• Records to use:
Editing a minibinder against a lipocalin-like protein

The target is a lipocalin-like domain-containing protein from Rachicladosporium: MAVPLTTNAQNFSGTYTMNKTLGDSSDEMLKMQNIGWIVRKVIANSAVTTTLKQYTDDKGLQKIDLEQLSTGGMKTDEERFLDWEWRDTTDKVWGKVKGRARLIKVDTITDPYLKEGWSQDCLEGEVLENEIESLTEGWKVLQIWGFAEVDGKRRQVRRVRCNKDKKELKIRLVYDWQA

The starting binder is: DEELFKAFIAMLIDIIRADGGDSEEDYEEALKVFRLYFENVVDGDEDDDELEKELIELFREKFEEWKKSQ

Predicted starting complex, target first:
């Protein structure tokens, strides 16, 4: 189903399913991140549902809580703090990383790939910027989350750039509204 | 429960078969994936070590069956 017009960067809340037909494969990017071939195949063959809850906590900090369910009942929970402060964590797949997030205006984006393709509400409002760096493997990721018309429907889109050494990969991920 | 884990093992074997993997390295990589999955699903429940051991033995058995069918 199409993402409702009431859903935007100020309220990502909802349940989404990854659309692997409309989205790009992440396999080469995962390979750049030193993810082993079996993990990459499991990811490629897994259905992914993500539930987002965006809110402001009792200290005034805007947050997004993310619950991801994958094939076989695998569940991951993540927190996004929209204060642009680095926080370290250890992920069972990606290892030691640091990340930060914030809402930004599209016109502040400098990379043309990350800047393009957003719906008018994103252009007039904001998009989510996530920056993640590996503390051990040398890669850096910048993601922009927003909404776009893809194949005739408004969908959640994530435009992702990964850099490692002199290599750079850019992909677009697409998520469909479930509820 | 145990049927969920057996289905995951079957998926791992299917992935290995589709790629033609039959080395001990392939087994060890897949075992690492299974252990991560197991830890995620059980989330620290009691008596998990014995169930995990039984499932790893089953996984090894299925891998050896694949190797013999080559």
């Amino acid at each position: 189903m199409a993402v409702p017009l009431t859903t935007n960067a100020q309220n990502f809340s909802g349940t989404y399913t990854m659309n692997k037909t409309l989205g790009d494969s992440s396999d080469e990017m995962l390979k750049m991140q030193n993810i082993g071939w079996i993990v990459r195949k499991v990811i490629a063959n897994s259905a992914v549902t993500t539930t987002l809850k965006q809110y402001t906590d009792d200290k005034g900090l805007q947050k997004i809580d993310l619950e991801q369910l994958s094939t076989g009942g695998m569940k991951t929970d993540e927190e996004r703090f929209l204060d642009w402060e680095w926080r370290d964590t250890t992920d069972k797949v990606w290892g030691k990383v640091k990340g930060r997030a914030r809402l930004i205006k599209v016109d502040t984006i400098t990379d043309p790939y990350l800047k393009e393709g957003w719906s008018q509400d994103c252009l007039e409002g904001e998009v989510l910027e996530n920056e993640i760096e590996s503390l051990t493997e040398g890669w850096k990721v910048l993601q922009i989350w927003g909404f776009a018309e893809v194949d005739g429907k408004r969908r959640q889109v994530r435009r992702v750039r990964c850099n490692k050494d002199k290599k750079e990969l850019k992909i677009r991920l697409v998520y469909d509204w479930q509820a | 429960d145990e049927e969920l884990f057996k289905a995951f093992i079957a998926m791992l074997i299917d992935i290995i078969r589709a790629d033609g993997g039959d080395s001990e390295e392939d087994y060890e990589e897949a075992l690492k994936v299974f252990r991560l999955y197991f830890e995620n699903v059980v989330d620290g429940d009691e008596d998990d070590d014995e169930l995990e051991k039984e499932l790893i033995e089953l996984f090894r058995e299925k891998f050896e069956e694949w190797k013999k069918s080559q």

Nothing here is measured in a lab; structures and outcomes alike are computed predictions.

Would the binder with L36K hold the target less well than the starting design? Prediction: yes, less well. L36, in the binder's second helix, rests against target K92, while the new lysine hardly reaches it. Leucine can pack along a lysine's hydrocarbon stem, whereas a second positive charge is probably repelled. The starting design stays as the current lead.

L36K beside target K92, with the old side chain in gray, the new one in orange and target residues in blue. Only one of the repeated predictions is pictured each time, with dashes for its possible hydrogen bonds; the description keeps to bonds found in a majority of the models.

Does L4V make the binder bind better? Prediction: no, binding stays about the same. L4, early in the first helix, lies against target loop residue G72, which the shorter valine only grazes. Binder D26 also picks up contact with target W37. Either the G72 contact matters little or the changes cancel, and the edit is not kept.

• Exercise directions: Note how many lines in the listing above hold the string "stays", then give only that figure.

• Output below: 2